BEGIN
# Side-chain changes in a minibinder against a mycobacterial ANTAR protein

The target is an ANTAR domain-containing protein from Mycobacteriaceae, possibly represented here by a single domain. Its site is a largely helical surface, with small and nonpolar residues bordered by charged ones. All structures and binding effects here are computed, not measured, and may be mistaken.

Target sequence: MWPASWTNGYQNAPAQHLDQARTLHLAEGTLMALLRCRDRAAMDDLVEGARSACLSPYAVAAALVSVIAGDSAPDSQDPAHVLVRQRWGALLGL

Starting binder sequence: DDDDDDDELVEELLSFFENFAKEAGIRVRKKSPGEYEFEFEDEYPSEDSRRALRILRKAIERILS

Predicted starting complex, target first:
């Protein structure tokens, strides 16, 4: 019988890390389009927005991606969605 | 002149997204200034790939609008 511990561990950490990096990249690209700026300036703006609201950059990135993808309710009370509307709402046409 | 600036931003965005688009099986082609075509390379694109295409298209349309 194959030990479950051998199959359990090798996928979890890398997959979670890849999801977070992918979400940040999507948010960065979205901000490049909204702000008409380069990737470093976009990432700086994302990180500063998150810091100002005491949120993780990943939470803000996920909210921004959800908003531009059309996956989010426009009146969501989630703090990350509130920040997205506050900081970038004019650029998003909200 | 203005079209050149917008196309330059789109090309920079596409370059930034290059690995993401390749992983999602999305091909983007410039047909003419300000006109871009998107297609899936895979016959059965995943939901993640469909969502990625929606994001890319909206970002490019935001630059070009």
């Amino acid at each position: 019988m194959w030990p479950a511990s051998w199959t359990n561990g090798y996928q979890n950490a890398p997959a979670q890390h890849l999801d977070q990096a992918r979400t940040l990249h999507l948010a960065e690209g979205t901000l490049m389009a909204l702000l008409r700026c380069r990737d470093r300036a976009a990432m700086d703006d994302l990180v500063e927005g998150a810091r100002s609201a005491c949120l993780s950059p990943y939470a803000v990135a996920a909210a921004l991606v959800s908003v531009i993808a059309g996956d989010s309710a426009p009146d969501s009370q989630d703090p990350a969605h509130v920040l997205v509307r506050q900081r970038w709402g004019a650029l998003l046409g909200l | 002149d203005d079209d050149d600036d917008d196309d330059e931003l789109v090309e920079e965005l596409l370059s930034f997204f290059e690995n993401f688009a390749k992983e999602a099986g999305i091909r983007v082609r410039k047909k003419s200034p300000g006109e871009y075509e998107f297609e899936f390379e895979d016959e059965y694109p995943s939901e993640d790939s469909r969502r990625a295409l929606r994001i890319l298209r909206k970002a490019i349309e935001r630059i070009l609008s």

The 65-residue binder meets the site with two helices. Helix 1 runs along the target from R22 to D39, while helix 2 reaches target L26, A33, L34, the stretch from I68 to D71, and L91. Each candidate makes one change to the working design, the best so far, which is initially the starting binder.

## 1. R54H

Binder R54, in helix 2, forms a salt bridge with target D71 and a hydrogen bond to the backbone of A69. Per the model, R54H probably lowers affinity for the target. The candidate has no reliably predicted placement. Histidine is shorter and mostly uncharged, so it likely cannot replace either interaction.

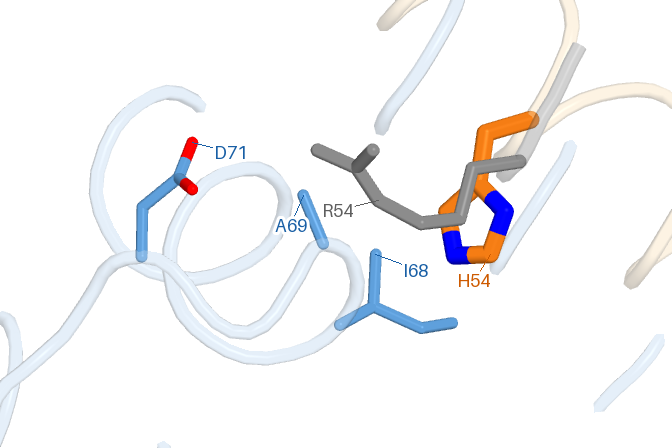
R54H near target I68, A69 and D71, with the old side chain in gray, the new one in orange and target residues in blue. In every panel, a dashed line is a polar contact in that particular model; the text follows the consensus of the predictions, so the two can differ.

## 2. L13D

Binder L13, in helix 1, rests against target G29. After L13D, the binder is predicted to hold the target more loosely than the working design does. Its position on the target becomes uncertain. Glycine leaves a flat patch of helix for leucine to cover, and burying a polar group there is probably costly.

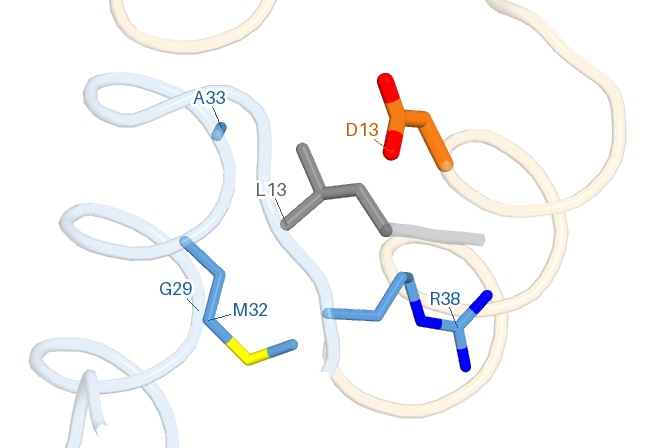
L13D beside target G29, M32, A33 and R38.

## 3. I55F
END
▸ Work instructions
Return exactly, please, the lines of the material from the first one down to and including the line where "Predicted starting complex, target" appears.

▸ Result below
# Side-chain changes in a minibinder against a mycobacterial ANTAR protein

The target is an ANTAR domain-containing protein from Mycobacteriaceae, possibly represented here by a single domain. Its site is a largely helical surface, with small and nonpolar residues bordered by charged ones. All structures and binding effects here are computed, not measured, and may be mistaken.

Target sequence: MWPASWTNGYQNAPAQHLDQARTLHLAEGTLMALLRCRDRAAMDDLVEGARSACLSPYAVAAALVSVIAGDSAPDSQDPAHVLVRQRWGALLGL

Starting binder sequence: DDDDDDDELVEELLSFFENFAKEAGIRVRKKSPGEYEFEFEDEYPSEDSRRALRILRKAIERILS

Predicted starting complex, target first:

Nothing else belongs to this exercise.